Albus, qui venait de pointer sa baguette vers la théière afin de faire bouillir l'eau, baissa le bras d'un air déconfit.
« Ah non ?
– As-tu vu ce soleil ? s'exclama alors Gellert avec son sourire radieux. As-tu goûté à la température idéale de cette journée ? As-tu seulement senti la brise exquise qu'il y a dehors ? En somme, est-ce que toutes les conditions ne sont pas réunies pour un pique-nique ?
– Un pique-nique, répéta Albus en se grattant la tempe avec sa baguette. Où donc, dans le jardin ?
– Je pensais plutôt à ce parc qui se trouve derrière la bibliothèque, celui avec l'étang ! J'y suis passé l'autre jour et cet endroit m'enchante.
– J'hésite, fit Albus, soucieux. Vois-tu, Ariana… Après la crise d'hier soir, je ne sais pas si…
– Albus, tu ne peux pas vivre prisonnier dans ta propre maison ! s'écria Gellert en le saisissant par les épaules. Tu peux t'éloigner de deux cents mètres sans que ta sœur ne soit instantanément frappée par la foudre ! »
Gellert passa un bras autour de ses épaules pour l'orienter vers la fenêtre. Albus se tendit légèrement.
« Il y a un monde au-delà de ces murs, continua Gellert avec emphase, et personne ne le veut comme toi, je le sais. Est-ce que je n'ai pas raison ? » Il attrapa le menton d'Albus entre ses doigts. « Dis-moi, Albus ! Est-ce que je n'ai pas raison ? »

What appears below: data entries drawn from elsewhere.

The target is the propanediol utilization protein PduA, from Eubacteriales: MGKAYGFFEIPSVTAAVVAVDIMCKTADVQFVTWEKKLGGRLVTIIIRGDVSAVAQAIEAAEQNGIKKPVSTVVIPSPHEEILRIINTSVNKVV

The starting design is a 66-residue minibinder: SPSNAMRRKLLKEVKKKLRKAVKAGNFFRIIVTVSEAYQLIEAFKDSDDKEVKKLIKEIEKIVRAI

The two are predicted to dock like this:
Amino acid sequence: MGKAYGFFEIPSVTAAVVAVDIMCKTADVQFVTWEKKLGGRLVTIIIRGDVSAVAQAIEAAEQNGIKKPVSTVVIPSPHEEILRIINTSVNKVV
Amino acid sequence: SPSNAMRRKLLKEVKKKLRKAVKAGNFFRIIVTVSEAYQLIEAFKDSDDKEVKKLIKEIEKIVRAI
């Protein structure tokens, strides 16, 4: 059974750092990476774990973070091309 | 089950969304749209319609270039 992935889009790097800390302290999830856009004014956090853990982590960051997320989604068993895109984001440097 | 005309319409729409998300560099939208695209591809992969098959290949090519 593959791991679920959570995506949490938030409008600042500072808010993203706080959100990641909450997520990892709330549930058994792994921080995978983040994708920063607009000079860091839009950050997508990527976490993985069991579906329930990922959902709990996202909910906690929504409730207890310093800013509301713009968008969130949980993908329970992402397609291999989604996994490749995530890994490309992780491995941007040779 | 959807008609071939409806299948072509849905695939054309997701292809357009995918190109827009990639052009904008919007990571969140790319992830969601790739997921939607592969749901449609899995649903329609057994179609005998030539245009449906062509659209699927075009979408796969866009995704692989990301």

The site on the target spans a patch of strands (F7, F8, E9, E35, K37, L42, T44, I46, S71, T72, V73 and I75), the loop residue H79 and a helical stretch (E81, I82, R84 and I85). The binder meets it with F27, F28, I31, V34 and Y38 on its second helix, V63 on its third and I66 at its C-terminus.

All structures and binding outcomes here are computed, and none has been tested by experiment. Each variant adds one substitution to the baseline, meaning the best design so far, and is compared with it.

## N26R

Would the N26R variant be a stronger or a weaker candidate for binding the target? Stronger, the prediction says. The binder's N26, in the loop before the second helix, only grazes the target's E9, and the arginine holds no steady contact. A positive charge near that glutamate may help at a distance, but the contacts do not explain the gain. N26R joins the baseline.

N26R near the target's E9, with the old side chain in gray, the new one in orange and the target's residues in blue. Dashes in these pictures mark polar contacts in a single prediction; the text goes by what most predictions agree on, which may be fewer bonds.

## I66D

Albus s'était fait la réflexion à plusieurs reprises déjà que si la peste noire avait été aussi contagieuse que l'enthousiasme de Gellert Grindelwald, l'humanité serait morte en une semaine. Moins d'un quart d'heure plus tard, ils se trouvaient au parc, au pied d'un saule pleureur des plus romantiques. Gellert était étendu dans l'herbe, sa tête reposant contre le flanc d'Albus qui lui-même s'adossait à l'arbre. La scène aurait été tout à fait bucolique sans le sifflement strident de la théière qu'Albus venait de faire chauffer. Il la posa sur un petit naperon à fleurs devant lui, le temps de sortir les tasses, les cuillères, la crème et le sucre de son panier d'osier.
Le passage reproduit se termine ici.